Exercise aim:
Could you show each line of the records that contains the word "against"?
(Exercise inputs Opens)
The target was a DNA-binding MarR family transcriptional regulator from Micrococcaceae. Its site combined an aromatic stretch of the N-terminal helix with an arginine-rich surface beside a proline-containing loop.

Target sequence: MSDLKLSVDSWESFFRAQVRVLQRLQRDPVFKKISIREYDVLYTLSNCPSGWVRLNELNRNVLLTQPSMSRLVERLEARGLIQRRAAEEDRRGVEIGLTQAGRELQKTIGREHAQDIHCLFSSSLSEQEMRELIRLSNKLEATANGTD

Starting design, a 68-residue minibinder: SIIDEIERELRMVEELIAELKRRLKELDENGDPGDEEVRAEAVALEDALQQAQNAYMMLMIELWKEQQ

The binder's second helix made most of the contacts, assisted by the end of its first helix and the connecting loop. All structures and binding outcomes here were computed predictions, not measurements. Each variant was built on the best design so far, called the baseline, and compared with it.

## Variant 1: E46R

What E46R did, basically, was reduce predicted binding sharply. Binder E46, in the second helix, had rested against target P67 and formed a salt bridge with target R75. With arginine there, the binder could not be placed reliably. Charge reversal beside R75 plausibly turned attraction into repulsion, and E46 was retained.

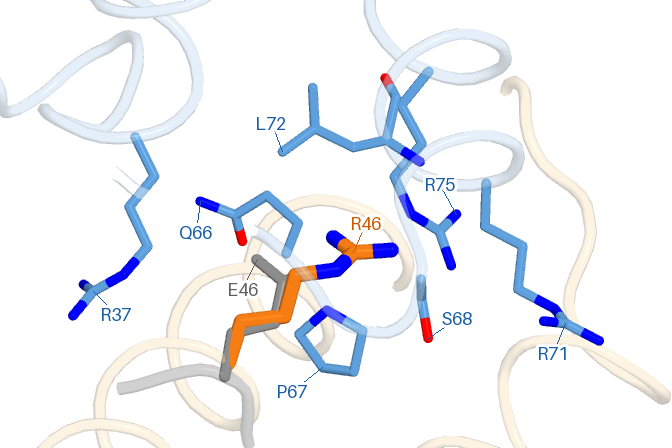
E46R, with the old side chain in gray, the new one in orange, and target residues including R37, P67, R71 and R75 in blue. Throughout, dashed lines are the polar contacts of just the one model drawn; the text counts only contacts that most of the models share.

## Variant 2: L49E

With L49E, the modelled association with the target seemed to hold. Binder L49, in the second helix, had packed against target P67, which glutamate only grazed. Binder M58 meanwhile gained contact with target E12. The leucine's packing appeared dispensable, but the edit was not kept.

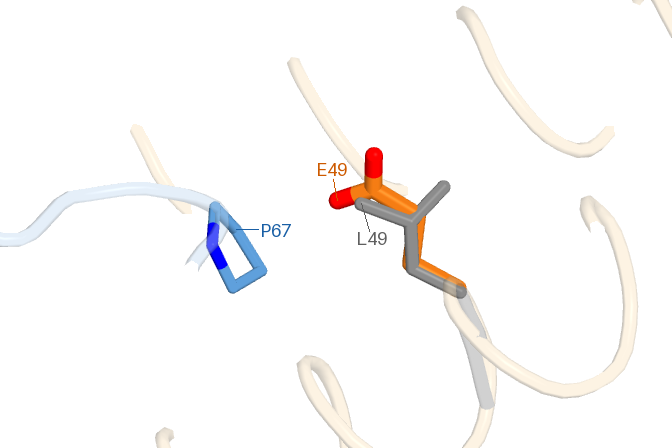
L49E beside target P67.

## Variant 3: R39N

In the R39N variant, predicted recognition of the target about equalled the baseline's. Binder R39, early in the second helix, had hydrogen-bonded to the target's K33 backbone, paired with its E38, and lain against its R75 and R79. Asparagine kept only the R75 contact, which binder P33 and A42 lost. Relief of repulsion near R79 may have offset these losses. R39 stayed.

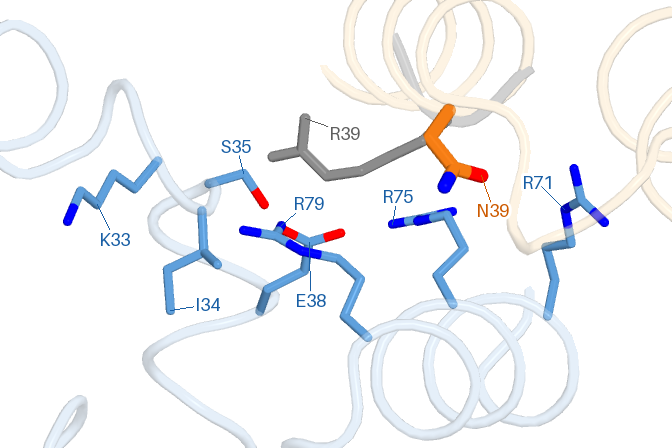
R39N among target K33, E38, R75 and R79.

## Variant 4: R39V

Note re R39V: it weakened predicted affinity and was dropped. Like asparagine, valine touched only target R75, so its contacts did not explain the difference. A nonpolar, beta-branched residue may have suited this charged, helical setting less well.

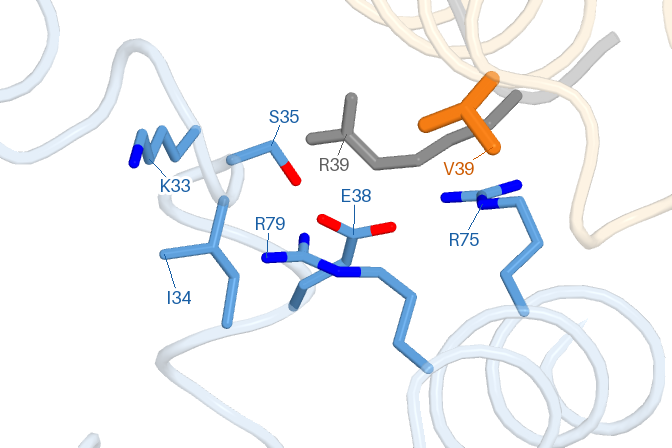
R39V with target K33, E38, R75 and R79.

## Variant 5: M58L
(Exercise inputs Closes)
Answer box:
What E46R did, basically, was reduce predicted binding sharply. Binder E46, in the second helix, had rested against target P67 and formed a salt bridge with target R75. With arginine there, the binder could not be placed reliably. Charge reversal beside R75 plausibly turned attraction into repulsion, and E46 was retained.
With L49E, the modelled association with the target seemed to hold. Binder L49, in the second helix, had packed against target P67, which glutamate only grazed. Binder M58 meanwhile gained contact with target E12. The leucine's packing appeared dispensable, but the edit was not kept.
In the R39N variant, predicted recognition of the target about equalled the baseline's. Binder R39, early in the second helix, had hydrogen-bonded to the target's K33 backbone, paired with its E38, and lain against its R75 and R79. Asparagine kept only the R75 contact, which binder P33 and A42 lost. Relief of repulsion near R79 may have offset these losses. R39 stayed.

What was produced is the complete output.